The Body Lovers
- First edition (publ. Dutton)
- Author: Mickey Spillane
- Publication date: 1967

= The Body Lovers =

1967 novel by Mickey Spillane

The Body Lovers (1967) is a novel by American crime writerMickey Spillane, featuring private investigator Mike Hammer.

==Plot summary==
This story opens with Mike Hammer moving through the dark streets of the city when he hears a child emit a terrible scream of fear. When he finds the child he also discovers the nude body of a murdered beautiful woman who had been beaten to death with a whip. This begins a complicated and baffling case involving the deaths of a few more women, a murdered newspaper reporter who was tracking some aspects of the case and the sordid life of the prostitutes in the city.
The newspaper reporter community and the police department ally themselves with Hammer, but despite all the effort, there are few clues, so in typical Hammer style, Mike creates them.
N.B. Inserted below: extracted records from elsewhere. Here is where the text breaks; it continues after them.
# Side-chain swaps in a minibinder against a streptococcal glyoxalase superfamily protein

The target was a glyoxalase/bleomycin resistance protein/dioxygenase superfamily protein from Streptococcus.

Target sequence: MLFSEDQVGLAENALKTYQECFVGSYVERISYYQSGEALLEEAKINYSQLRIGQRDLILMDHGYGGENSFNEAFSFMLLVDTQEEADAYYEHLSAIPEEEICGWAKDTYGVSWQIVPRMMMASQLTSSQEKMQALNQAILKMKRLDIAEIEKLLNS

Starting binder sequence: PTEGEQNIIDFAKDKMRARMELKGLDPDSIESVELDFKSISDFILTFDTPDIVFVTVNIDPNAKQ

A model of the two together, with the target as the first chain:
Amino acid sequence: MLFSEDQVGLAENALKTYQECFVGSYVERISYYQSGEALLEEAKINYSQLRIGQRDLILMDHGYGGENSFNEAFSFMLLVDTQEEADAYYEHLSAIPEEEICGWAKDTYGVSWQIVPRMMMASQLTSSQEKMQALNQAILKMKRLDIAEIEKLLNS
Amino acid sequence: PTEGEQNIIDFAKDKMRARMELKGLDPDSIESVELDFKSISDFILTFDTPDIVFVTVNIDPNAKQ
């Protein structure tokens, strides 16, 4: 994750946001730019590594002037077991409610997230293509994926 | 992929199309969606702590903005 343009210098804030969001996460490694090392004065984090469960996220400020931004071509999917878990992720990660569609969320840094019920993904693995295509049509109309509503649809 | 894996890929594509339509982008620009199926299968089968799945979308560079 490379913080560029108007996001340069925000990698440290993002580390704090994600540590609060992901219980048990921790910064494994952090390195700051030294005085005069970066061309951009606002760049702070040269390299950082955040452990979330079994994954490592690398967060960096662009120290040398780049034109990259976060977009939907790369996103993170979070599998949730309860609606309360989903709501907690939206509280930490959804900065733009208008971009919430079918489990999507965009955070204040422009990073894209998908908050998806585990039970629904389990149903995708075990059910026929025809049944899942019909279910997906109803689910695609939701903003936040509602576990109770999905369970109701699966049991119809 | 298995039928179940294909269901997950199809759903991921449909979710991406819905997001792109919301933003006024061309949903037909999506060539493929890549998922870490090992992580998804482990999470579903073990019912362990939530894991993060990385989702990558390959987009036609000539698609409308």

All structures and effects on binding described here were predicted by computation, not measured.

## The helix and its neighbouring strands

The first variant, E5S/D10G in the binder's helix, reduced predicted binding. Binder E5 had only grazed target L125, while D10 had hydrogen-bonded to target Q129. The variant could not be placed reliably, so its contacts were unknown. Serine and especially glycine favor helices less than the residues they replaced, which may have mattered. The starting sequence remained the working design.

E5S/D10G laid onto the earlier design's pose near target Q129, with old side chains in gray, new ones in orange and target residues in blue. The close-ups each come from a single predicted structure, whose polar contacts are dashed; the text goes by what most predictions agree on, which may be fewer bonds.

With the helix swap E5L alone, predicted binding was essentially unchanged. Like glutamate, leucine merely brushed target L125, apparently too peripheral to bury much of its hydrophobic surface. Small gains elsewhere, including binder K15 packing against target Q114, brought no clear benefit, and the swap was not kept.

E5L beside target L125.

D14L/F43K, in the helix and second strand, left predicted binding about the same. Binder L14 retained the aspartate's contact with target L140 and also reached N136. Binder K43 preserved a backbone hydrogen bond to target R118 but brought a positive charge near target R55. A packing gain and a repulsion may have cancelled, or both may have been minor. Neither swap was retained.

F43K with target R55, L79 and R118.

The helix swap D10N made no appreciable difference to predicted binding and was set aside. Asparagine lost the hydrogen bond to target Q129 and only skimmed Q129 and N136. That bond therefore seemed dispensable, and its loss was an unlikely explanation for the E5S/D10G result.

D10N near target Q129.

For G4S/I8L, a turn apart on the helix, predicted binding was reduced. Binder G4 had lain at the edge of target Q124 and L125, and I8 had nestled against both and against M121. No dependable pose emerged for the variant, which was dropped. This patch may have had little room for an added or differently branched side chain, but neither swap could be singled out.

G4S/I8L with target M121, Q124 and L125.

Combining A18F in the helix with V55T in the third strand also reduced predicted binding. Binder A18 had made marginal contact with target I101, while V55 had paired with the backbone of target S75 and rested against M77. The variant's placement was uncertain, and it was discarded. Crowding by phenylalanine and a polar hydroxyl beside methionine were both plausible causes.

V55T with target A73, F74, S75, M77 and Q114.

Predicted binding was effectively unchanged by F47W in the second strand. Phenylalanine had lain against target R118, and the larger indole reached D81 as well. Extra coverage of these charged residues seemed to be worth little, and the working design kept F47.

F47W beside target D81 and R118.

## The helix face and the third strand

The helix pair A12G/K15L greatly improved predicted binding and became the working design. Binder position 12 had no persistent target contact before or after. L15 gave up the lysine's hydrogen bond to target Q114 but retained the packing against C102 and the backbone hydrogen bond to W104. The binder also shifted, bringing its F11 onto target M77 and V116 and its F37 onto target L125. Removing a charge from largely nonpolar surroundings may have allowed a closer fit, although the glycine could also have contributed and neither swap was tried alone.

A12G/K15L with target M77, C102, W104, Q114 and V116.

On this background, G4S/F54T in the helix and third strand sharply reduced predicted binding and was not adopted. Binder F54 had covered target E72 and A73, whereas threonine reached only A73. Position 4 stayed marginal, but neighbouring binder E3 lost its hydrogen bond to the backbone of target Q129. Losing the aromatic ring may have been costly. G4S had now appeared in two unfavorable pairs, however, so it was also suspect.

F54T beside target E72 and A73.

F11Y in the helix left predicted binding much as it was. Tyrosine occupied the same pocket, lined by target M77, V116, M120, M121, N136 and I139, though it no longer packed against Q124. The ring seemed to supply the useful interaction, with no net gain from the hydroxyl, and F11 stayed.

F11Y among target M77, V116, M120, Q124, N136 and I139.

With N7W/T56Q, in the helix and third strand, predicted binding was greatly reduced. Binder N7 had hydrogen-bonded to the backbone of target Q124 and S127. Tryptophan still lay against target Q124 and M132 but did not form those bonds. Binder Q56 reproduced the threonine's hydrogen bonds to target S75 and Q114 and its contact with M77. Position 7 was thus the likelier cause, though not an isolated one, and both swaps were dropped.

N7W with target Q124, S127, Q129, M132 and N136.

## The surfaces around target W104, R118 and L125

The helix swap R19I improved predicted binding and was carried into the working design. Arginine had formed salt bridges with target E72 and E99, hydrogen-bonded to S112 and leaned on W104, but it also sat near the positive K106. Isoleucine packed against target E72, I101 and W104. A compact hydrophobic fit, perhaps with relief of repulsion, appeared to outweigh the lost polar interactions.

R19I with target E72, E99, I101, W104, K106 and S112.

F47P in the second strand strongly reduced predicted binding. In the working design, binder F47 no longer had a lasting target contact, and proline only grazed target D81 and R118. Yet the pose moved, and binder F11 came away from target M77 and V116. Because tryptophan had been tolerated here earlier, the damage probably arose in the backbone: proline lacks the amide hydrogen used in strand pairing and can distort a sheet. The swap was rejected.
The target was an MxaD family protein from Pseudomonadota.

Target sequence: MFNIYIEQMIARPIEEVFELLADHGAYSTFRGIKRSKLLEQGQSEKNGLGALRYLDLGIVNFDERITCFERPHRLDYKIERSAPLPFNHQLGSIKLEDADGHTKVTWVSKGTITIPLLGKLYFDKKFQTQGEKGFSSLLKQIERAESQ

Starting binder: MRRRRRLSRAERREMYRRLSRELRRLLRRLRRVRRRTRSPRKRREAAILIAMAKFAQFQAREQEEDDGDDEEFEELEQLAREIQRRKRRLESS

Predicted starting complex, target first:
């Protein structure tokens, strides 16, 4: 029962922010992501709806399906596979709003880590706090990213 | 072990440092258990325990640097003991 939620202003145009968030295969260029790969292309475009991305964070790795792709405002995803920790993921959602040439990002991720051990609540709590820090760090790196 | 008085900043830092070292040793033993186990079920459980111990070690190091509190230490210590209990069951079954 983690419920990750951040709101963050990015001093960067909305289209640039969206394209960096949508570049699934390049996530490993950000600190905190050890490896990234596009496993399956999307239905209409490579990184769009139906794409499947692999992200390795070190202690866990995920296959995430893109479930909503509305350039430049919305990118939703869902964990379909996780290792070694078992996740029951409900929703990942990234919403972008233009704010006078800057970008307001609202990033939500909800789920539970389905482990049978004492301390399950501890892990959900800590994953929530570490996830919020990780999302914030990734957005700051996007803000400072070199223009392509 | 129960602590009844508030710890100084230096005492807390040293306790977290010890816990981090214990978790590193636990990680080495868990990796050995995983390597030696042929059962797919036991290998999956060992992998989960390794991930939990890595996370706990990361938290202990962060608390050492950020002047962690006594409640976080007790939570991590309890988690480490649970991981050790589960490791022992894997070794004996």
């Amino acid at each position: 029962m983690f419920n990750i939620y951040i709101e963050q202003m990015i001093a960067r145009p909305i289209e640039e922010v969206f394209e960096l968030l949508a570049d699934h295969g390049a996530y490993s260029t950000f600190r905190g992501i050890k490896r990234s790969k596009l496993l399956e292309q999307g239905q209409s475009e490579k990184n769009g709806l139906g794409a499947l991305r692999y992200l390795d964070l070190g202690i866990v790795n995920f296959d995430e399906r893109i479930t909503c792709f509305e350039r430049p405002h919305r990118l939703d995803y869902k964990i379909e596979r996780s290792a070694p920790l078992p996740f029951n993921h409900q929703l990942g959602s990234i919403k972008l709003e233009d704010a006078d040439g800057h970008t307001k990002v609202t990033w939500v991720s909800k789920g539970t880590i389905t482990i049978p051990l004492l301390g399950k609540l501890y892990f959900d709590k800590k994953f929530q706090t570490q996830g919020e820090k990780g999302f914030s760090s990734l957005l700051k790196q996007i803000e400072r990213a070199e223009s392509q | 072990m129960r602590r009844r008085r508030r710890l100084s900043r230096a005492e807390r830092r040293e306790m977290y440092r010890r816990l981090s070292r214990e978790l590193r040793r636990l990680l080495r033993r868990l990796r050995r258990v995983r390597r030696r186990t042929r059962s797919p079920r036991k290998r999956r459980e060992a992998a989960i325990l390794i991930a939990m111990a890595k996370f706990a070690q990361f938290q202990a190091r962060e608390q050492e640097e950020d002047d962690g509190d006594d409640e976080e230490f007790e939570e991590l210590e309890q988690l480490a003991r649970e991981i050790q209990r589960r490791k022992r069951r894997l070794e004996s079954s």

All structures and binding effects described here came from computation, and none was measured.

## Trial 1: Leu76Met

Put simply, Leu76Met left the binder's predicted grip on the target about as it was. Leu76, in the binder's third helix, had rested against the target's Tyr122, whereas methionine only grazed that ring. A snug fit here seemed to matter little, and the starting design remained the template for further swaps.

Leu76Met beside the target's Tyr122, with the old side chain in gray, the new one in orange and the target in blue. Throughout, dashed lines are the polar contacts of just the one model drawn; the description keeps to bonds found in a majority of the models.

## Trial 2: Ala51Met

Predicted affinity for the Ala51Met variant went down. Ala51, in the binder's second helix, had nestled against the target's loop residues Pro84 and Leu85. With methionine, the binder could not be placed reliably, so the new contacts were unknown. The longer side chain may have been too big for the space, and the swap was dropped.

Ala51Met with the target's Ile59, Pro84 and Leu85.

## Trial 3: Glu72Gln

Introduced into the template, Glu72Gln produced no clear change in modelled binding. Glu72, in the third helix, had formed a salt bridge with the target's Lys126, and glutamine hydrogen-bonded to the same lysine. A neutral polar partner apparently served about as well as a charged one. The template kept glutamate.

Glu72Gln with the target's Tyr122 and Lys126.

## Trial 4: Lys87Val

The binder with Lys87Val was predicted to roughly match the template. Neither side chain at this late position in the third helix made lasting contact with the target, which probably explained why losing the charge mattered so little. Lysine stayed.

He plays the white knight to some women who have reached the depths, pounding a pimp who regularly beat his women into a bloody pulp in order to make the point. Mike uncovers a sadistic ring made up of international figures where women at a low point risk their lives for a fortune in a desperate attempt to pull themselves up. In the end, Velda comes through for Mike and he defeats the ring by literally blowing it away.